━━━━━ Supplied material

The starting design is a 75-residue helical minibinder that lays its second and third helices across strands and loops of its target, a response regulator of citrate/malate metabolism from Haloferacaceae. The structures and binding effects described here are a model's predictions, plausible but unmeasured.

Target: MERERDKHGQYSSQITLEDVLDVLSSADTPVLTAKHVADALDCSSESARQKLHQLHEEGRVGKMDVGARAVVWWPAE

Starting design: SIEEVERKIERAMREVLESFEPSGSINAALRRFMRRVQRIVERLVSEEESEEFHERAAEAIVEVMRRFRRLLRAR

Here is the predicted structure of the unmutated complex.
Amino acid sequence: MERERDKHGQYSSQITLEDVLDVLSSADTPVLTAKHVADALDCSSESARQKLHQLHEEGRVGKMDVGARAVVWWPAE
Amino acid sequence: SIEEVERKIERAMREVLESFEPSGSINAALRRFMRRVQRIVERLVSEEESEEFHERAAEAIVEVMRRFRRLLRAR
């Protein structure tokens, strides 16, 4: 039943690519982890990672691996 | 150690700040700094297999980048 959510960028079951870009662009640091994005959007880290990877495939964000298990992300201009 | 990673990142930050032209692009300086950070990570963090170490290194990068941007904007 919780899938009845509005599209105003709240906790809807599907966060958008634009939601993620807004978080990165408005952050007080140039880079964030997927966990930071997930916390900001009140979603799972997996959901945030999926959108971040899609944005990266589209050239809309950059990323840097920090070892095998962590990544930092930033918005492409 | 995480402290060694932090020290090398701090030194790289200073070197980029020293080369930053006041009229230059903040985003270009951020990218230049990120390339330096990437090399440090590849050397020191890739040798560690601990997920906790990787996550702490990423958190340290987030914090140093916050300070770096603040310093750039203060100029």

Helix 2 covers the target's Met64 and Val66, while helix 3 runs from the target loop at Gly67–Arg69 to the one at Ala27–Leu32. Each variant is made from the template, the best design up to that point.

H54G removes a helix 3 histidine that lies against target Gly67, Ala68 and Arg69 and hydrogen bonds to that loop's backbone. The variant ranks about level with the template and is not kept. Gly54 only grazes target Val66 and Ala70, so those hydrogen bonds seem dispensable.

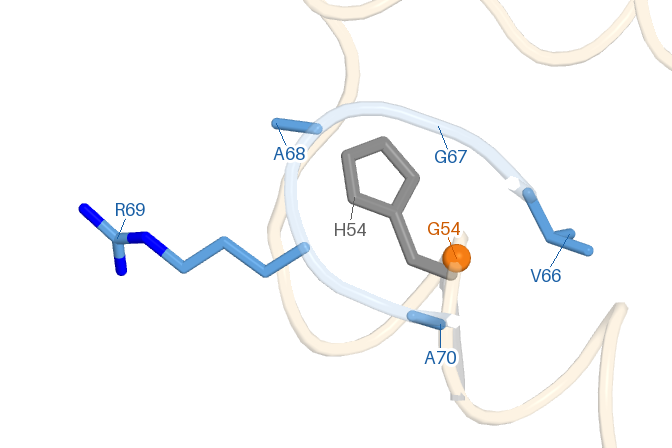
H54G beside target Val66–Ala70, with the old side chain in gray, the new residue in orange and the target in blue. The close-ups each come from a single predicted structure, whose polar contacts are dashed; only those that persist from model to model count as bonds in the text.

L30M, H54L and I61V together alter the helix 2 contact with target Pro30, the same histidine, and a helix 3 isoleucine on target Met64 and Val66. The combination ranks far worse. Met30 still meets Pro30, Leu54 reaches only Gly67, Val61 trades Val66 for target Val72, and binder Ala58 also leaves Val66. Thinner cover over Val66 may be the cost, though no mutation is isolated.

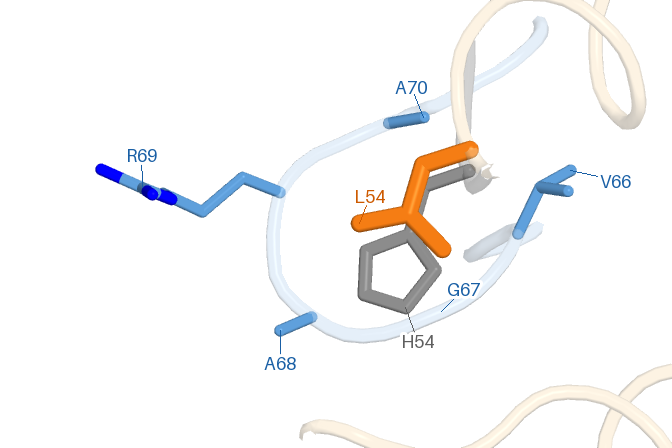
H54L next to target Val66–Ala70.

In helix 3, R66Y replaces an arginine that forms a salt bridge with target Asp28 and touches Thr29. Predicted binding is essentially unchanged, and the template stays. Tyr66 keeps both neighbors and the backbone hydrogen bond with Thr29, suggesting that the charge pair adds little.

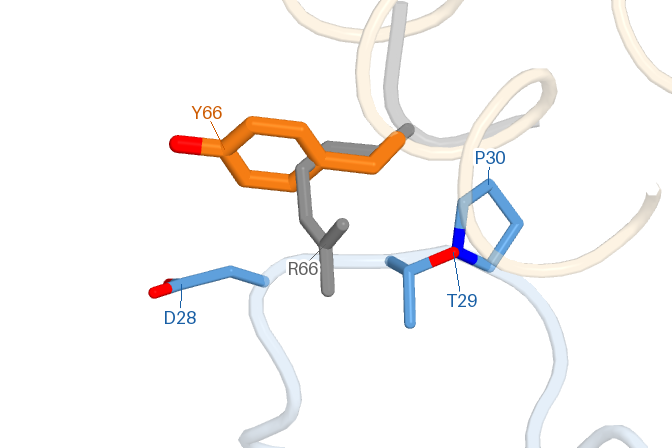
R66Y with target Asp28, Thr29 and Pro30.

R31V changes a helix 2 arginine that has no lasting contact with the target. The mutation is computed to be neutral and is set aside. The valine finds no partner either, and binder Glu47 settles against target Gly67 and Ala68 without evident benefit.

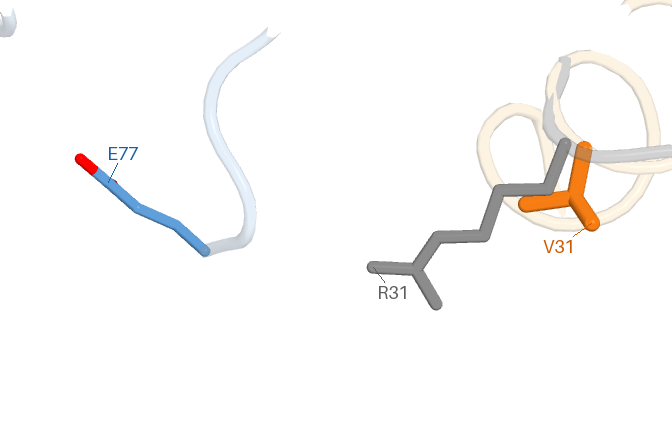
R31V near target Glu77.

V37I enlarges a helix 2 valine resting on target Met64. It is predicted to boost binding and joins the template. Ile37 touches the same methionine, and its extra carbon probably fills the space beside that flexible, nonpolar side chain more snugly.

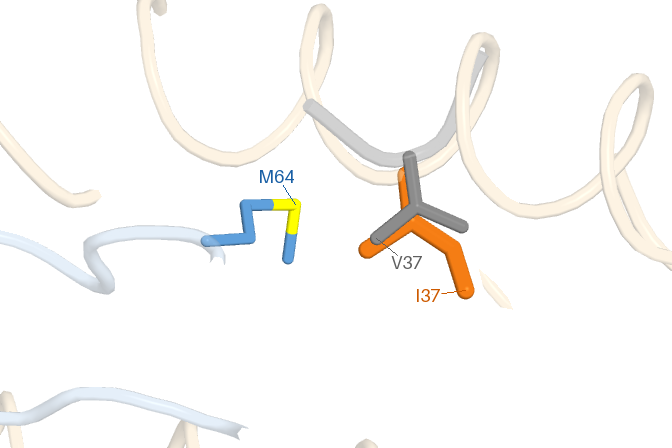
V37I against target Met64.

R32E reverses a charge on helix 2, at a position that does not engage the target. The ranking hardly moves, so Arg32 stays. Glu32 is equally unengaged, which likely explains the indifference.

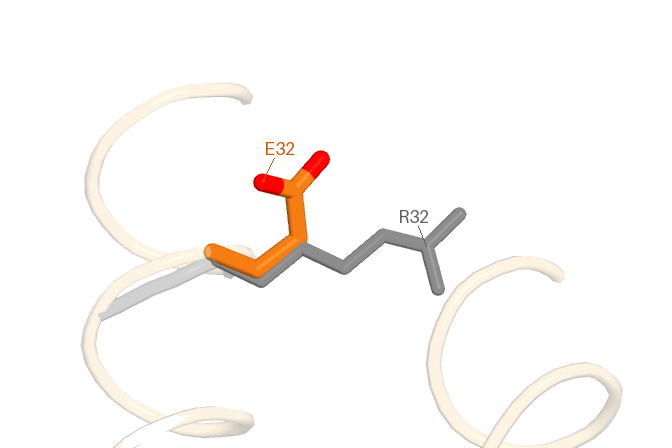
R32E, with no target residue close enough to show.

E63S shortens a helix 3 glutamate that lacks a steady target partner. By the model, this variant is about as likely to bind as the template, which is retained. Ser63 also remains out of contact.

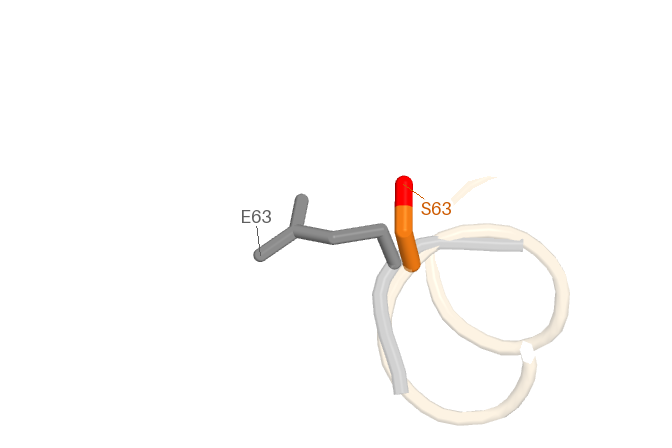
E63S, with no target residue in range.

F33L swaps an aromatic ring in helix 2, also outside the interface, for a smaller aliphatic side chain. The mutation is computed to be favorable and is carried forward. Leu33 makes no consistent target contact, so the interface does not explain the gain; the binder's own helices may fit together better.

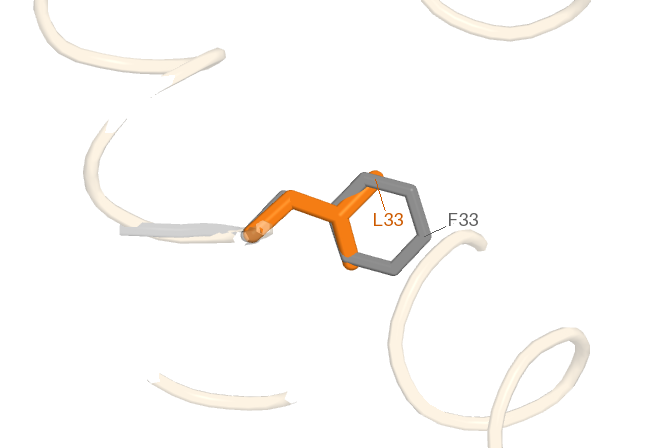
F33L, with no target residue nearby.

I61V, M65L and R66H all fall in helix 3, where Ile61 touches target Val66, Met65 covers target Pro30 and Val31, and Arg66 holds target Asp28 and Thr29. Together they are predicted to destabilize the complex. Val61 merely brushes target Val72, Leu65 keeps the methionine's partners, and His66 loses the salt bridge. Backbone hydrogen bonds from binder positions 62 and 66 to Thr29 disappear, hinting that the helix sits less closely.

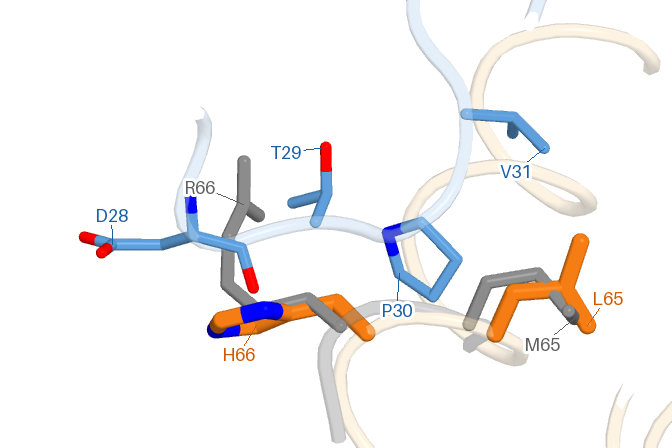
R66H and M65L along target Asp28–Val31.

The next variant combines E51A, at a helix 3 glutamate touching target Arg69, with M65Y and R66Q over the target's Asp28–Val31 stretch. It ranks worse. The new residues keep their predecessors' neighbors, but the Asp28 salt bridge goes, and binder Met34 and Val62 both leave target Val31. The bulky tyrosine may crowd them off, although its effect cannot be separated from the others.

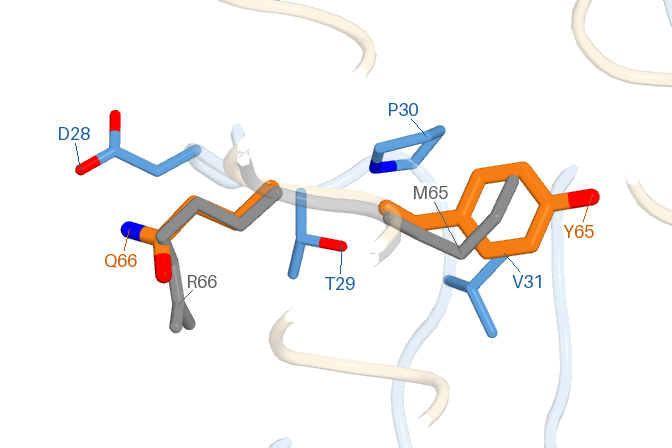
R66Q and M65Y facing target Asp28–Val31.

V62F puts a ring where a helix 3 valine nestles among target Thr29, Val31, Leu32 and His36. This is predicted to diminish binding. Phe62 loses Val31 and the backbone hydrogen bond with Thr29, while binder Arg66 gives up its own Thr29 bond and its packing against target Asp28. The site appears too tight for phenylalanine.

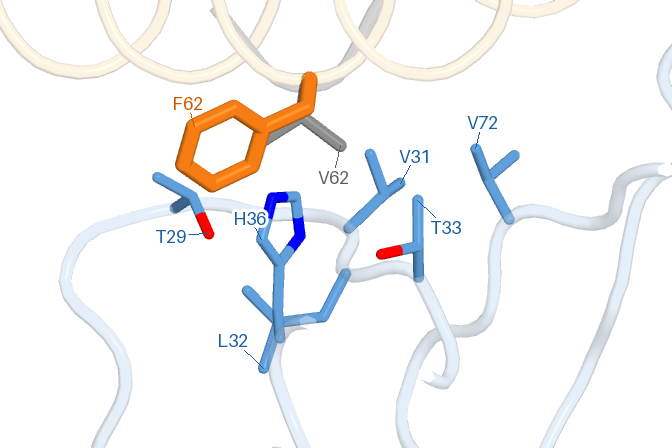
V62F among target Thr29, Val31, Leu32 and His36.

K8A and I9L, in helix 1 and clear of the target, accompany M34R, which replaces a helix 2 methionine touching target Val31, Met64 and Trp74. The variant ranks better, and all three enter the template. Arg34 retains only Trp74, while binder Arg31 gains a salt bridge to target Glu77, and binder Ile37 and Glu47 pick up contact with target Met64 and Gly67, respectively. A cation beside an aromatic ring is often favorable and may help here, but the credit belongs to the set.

━━━━━━━━━━

Gather each line in the entries above where the string "does" is found.

R32E reverses a charge on helix 2, at a position that does not engage the target. The ranking hardly moves, so Arg32 stays. Glu32 is equally unengaged, which likely explains the indifference.
F33L swaps an aromatic ring in helix 2, also outside the interface, for a smaller aliphatic side chain. The mutation is computed to be favorable and is carried forward. Leu33 makes no consistent target contact, so the interface does not explain the gain; the binder's own helices may fit together better.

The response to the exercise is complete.